Dudley’s network includes 29 schools spread across the city – most are high schools and many are for older students who are behind in accumulating credits. The teachers who signed up for last week’s planning workshop started crafting their units by choosing a few of the Common Core standards, the knowledge and skills New York has decided that students should acquire by the end of each grade. Then they devised end-of-unit assessments for students to prove they had mastered the material.

For a unit on the Industrial Revolution, Michelle Sperandio, who teaches world history at Queens Metropolitan High School, decided to have students debate whether a certain developing nation should adopt capitalism, communism, or socialism.

Ramsey Ess, Caitlin Fagan, and Chris Fazio, who teach freshman and sophomore English at that school, modeled a quiz in their “Antigone” unit on the photo-sharing site Instagram. The students will write comments from the perspective of different characters from the ancient play as if they were chatting on today’s social media. The teachers offered an example from the viewpoint of Antigone: “Never felt so betrayed than by my sister. #disappointed.”

Nate Dudley (center), leads the school-support network N403. He organized two week-long workshops this summer where teachers could help each other plan their courses. (Patrick Wall / Chalkbeat)

The teachers received feedback on their units throughout the week from network coaches and from colleagues. Fazio, for instance, wrote on another teacher’s plans: “Holy cow. Excellent tie to RL.3,” referring to a standard that asks students to track how characters change over time.

Several teachers said such support as they plan can be frustratingly rare.

“You get very isolated,” said Harmonica Kao, a math teacher at Professional Pathways High School in Brooklyn. As the state gradually rolls out new Regents exams tied to the Common Core standards, he added, some high school teachers are just beginning to grapple with how to prepare students for the new tests.

As the teachers at the workshop fashioned their units, they borrowed from each other and online sources, including the state’s Common Core website, Engage New York. Nine of the 11 math teachers working in one classroom on Friday said they regularly draw from the state’s materials. Still, many said the site’s plans must be modified because they often pack an unrealistic amount of material into lessons or include tasks that are too difficult for many students.

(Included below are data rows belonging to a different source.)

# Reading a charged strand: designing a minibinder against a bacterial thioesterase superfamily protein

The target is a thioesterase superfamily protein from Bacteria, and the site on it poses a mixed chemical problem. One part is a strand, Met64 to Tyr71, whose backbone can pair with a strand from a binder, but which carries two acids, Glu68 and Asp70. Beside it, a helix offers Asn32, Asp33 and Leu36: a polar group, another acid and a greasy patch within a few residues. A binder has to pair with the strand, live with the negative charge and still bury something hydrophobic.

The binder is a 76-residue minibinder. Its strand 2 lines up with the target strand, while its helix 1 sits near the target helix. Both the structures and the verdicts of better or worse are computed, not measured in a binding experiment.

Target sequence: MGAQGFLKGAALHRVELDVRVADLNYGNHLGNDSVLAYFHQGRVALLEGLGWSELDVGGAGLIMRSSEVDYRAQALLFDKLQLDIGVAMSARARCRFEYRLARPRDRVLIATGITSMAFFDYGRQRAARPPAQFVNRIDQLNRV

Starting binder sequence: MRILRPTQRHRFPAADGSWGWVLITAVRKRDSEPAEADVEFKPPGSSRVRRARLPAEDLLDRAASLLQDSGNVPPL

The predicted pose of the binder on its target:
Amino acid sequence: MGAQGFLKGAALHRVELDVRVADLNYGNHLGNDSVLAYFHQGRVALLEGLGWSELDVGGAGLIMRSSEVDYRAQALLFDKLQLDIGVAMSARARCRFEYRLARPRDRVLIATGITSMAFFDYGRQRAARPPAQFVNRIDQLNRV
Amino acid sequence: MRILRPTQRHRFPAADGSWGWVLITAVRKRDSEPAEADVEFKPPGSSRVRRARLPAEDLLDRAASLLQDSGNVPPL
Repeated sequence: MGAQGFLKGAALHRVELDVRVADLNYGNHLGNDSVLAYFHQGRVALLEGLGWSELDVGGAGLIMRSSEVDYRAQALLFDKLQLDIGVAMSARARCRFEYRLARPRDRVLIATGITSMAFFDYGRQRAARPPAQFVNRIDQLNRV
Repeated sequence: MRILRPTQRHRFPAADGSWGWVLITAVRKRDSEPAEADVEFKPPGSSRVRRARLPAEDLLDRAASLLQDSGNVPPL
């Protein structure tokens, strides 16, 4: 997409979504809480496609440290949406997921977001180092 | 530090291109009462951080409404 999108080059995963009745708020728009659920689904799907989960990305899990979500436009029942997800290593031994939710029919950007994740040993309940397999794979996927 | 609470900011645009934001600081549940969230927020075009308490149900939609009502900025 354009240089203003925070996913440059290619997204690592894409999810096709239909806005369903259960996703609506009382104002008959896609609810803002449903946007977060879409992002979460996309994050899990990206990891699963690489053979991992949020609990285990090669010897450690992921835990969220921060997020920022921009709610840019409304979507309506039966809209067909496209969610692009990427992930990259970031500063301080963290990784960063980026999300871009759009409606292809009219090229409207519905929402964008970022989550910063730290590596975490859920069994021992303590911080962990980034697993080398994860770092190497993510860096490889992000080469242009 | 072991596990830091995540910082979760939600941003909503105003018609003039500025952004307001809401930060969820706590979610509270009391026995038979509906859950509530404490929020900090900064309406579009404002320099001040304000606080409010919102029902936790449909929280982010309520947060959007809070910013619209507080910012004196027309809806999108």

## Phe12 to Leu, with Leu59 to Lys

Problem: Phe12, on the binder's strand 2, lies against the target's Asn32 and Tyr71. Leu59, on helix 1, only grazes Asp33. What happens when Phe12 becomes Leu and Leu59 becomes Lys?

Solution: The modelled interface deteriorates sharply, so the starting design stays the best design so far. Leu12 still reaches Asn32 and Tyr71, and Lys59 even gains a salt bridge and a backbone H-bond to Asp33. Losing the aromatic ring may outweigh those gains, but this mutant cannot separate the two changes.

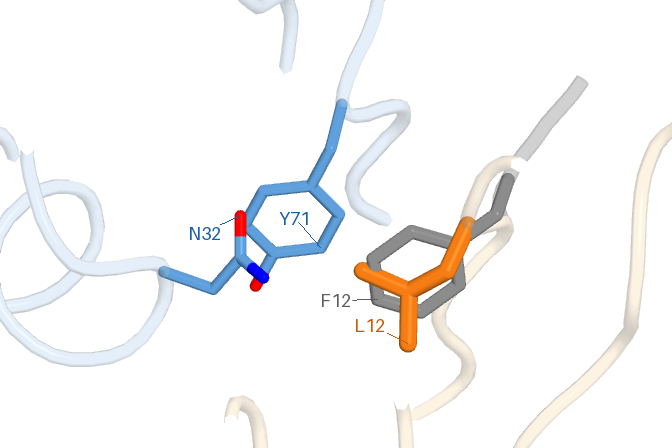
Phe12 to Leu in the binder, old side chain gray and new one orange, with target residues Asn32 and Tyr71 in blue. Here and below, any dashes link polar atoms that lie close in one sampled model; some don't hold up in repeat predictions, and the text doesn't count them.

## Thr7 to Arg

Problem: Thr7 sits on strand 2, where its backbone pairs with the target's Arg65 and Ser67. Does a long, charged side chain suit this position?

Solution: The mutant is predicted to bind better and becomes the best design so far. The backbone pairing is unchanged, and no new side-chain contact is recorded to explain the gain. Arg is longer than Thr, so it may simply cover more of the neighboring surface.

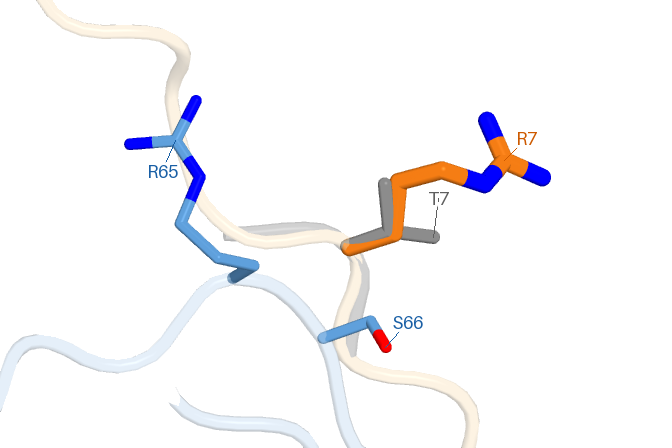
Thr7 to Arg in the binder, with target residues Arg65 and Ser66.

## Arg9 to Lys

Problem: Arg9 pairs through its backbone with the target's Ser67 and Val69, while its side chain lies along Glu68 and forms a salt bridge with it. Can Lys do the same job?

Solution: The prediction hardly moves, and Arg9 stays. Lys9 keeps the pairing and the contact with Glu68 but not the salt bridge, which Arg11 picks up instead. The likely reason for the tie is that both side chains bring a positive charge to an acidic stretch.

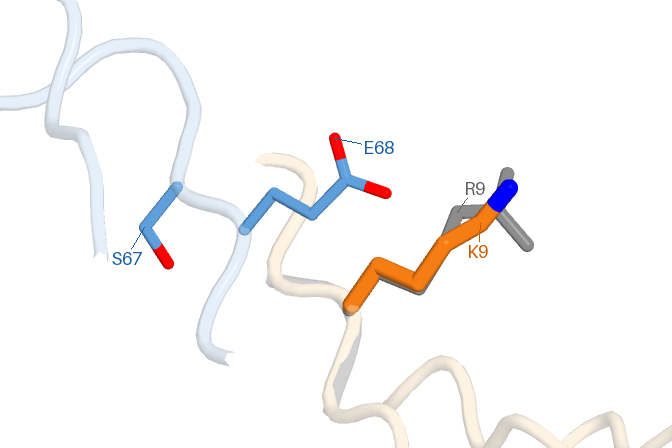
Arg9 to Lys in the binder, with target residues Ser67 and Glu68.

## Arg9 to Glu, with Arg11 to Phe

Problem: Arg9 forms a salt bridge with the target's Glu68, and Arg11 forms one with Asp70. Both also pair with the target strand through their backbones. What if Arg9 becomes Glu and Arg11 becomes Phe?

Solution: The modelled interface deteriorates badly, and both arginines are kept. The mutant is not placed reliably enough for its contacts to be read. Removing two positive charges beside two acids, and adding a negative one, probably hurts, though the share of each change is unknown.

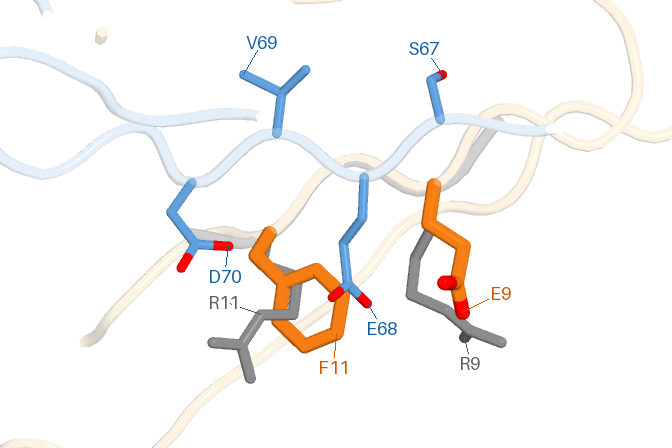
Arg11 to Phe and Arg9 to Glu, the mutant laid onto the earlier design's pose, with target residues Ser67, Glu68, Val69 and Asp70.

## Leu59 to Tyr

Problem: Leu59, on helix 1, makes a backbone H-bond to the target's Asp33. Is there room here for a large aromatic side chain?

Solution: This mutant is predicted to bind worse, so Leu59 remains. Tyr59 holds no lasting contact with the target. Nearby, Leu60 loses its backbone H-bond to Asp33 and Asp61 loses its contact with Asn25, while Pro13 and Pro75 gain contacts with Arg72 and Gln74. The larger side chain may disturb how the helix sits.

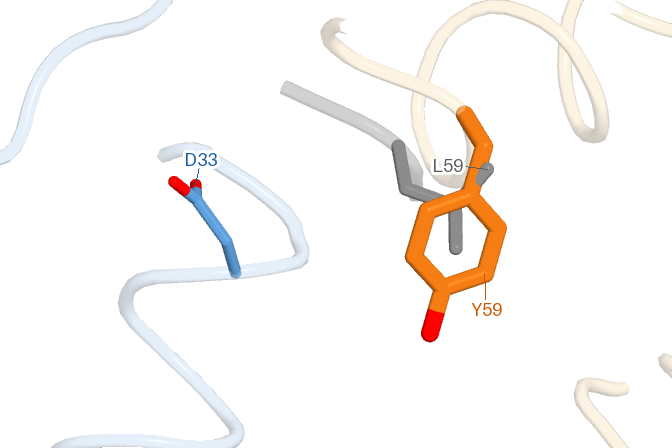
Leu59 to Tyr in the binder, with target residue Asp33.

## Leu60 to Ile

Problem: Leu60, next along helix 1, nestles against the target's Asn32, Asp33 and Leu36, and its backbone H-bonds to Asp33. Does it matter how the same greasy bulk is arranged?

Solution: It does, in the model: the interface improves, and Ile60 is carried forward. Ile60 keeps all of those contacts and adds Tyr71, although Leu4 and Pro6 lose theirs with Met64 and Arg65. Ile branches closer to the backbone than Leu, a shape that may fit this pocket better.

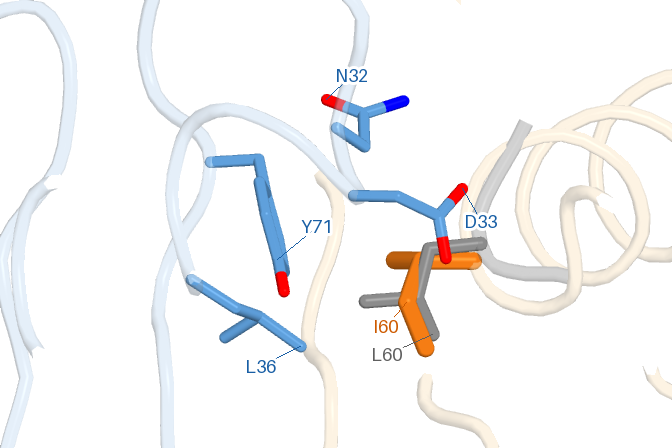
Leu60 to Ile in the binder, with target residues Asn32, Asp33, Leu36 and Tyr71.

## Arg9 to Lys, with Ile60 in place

Barbara Niederhoffer, a calculus and trigonometry teacher at the College of Staten Island High School, said that more useful than any website is time spent poring over curriculum with colleagues. She had spent the week bouncing ideas off of Abdenour, the school’s algebra and geometry teacher who often spends his Saturdays lesson planning alone.

“One and one,” she said, as she and her colleague put the finishing touches on their plans, “is more than two.”